И он поступил на службу. Смело, решительно менял место, как только осознавал, что вслепую ориентируется во всех местных закоулках, то есть может на автопилоте, не напрягаясь, выполнять, и отлично, как рутинную работу, так и неожиданные задания. (Много раз предлагали в партию вступить, то есть начать по карьере вверх двигаться, и не пехом, а в лифте, и снова ночью крепко спал: не то чтобы предвидел, как на площади будут жечь краснокожие партбилеты, а… что тут объяснять, кто тогда жил, знает, а молодым это без надобности, кому интересно, расспросят дедушек и бабушек или учебник истории почитают, не может не появиться достоверных книжек. Разглагольствуют на эту тему только те, кто свою беспартийность подороже продать теперь хотят, Нерлину же такая реклама претила. Потом, в бизнесе, бывшие и настоящие коммунисты предпочитали его многим другим и благодаря той сдержанности тоже.) Уходил, бывало, в никуда: ноги просто не шли по не сулящей ничего нового дороге.
Дольше всего проработал адвокатом по гражданским делам: готовясь к процессу, предвкушал с бодрящим волнением свое сражение с прокурором, с судьей и особенно с предрешенным — по разным причинам, чаще по человеческой слабости, чем идеологически — вердиктом: он умел из любого сора извлекать информацию (информирован — значит защищен).

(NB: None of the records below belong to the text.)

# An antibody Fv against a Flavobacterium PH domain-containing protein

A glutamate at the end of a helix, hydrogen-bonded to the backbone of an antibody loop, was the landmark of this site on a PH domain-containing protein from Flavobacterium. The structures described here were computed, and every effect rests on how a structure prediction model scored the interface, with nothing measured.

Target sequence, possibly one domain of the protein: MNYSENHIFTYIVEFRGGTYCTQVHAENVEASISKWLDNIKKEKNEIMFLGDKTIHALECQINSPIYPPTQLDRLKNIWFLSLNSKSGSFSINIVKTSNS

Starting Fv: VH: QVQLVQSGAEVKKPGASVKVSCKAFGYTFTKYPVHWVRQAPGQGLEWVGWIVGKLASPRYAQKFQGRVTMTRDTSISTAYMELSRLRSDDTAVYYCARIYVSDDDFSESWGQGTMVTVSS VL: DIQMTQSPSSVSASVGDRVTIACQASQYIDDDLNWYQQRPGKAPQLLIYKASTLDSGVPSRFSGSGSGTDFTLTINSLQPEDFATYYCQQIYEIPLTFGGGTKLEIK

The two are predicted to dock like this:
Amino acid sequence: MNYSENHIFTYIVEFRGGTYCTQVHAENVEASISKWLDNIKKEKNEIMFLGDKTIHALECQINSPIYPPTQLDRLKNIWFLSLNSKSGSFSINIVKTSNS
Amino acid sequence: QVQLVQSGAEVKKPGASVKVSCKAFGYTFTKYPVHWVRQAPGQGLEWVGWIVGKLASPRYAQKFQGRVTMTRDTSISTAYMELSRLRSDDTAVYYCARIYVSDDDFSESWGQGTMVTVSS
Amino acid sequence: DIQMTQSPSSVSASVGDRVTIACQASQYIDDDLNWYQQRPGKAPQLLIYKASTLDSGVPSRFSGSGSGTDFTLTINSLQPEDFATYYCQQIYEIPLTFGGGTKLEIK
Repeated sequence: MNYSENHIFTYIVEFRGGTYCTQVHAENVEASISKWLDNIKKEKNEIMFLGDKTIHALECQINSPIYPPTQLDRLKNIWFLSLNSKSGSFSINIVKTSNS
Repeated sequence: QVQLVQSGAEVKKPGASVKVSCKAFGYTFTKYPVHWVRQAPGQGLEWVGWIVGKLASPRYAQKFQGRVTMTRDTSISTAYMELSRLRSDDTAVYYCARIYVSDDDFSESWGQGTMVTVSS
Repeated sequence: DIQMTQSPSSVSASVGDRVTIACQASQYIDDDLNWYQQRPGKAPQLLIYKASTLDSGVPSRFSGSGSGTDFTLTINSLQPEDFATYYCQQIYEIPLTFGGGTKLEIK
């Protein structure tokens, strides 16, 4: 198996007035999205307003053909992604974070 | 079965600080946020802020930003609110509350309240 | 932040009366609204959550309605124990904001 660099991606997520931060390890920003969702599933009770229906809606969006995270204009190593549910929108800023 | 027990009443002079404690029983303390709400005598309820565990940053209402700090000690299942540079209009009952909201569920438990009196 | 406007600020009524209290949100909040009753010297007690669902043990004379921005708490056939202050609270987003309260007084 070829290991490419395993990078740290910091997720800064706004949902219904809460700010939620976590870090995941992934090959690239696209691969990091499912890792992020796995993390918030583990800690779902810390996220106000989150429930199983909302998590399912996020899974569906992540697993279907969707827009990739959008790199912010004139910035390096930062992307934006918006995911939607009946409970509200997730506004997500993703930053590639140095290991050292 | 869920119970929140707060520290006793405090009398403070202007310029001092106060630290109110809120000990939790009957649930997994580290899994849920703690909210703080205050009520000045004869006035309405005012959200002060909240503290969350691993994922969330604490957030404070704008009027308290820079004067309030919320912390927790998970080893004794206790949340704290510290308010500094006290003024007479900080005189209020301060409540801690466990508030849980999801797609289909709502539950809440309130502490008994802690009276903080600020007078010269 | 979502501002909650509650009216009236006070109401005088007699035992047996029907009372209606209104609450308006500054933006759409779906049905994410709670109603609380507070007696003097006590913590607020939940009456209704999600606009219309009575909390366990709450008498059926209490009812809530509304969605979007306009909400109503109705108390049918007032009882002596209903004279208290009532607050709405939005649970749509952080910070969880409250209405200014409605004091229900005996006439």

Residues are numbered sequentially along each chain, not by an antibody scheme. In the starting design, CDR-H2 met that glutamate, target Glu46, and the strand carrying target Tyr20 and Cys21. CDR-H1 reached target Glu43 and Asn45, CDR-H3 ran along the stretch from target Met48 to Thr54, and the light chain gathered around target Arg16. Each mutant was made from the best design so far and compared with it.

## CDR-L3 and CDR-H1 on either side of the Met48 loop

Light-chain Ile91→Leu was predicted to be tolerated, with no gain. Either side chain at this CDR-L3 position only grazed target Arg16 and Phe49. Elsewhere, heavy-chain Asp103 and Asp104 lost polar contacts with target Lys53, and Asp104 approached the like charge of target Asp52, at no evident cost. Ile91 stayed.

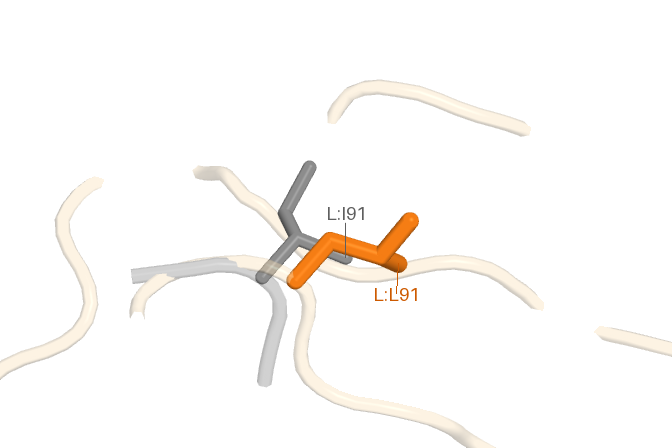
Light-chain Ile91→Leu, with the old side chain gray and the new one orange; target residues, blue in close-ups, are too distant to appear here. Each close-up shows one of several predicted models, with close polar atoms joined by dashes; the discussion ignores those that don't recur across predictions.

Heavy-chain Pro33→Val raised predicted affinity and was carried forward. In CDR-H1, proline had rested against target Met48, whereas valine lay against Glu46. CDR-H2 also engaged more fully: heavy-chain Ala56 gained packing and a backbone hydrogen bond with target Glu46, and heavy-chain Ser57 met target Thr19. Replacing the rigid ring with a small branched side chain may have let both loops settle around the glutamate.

Волнение (только не тревога) тут важно и необходимо, по нему, как по температуре тела, можно судить о качестве жизни, именно оно сигнализирует о том, что любовь еще не прошла, что вдохновение не иссякло… Долгое время без волнения — это анемия, что-то тогда срочно нужно предпринимать, а совсем без него — смерть, только мертвецы не волнуются. Но и все время быть под напряжением опасно, тридцать семь градусов еще ничего, не везде и больничный дают, но тридцать восемь, да постоянно, без ночной даже передышки, психика долго не выдерживает, особенно у женщин.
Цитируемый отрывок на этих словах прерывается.